■ RECORDS PROVIDED ■
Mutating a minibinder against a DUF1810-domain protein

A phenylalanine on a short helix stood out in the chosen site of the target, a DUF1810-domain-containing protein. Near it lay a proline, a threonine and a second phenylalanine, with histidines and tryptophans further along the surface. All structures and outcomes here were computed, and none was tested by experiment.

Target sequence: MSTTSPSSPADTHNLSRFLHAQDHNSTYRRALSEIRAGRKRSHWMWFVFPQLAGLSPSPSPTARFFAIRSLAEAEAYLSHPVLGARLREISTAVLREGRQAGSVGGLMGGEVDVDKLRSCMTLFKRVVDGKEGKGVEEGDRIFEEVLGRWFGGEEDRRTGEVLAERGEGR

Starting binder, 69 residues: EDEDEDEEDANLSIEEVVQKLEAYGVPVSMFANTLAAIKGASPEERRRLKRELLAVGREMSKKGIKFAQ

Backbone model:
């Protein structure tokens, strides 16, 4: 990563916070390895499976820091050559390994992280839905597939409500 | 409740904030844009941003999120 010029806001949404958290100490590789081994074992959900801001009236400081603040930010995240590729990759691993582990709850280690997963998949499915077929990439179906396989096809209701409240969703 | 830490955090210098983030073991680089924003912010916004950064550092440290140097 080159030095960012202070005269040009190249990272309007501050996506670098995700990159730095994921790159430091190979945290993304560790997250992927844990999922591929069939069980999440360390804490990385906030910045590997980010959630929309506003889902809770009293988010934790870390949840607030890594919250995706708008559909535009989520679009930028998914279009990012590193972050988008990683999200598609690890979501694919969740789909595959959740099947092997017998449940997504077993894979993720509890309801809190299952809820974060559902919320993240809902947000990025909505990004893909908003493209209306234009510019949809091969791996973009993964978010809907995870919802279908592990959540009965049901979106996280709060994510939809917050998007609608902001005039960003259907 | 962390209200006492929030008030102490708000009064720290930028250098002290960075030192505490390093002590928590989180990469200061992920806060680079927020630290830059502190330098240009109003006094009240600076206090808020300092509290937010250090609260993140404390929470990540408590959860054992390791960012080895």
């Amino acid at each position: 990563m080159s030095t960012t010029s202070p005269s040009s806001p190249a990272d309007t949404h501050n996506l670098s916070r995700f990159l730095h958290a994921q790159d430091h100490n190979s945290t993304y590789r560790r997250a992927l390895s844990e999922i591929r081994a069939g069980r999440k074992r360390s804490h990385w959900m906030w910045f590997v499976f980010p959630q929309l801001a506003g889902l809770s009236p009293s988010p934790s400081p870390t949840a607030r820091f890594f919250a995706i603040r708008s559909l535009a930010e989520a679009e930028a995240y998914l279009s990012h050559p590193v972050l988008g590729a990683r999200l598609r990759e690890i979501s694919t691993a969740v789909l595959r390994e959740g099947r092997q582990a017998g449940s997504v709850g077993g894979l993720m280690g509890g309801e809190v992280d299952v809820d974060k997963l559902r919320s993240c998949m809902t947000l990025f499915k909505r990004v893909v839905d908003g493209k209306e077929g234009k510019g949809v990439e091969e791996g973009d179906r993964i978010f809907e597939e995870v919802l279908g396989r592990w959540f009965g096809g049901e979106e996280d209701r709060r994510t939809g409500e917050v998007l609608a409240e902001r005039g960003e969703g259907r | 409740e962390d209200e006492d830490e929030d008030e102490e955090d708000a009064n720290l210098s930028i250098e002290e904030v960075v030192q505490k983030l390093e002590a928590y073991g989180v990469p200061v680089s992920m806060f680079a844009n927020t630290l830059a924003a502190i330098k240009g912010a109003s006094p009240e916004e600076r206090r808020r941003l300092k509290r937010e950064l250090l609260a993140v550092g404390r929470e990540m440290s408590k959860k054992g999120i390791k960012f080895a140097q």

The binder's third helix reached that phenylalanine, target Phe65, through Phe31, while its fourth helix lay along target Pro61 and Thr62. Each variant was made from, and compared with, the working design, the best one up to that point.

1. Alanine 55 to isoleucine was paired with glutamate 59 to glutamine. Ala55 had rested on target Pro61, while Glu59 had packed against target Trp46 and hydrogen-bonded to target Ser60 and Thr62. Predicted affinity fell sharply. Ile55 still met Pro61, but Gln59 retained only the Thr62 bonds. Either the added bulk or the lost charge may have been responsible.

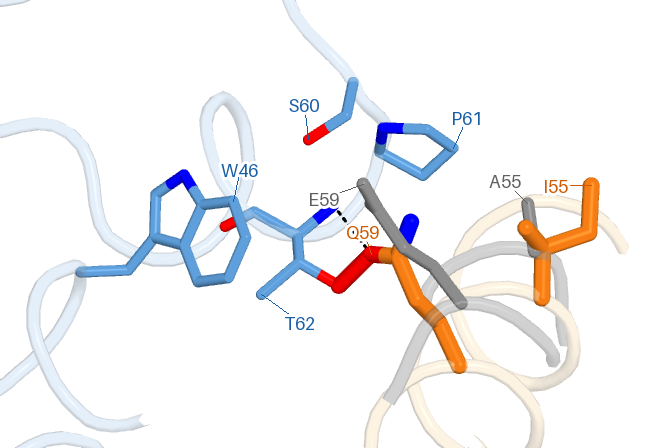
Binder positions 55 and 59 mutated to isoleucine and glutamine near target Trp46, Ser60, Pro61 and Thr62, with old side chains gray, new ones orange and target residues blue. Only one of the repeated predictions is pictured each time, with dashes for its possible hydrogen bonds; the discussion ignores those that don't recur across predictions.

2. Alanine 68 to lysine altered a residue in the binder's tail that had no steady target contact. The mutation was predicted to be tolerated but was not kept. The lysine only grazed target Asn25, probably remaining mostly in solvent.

■ TASK ITEM ■
From the records above, pick out and copy each line holding the word "that".

■ EXERCISE SOLUTION ■
The binder's third helix reached that phenylalanine, target Phe65, through Phe31, while its fourth helix lay along target Pro61 and Thr62. Each variant was made from, and compared with, the working design, the best one up to that point.
Binder positions 55 and 59 mutated to isoleucine and glutamine near target Trp46, Ser60, Pro61 and Thr62, with old side chains gray, new ones orange and target residues blue. Only one of the repeated predictions is pictured each time, with dashes for its possible hydrogen bonds; the discussion ignores those that don't recur across predictions.
2. Alanine 68 to lysine altered a residue in the binder's tail that had no steady target contact. The mutation was predicted to be tolerated but was not kept. The lysine only grazed target Asn25, probably remaining mostly in solvent.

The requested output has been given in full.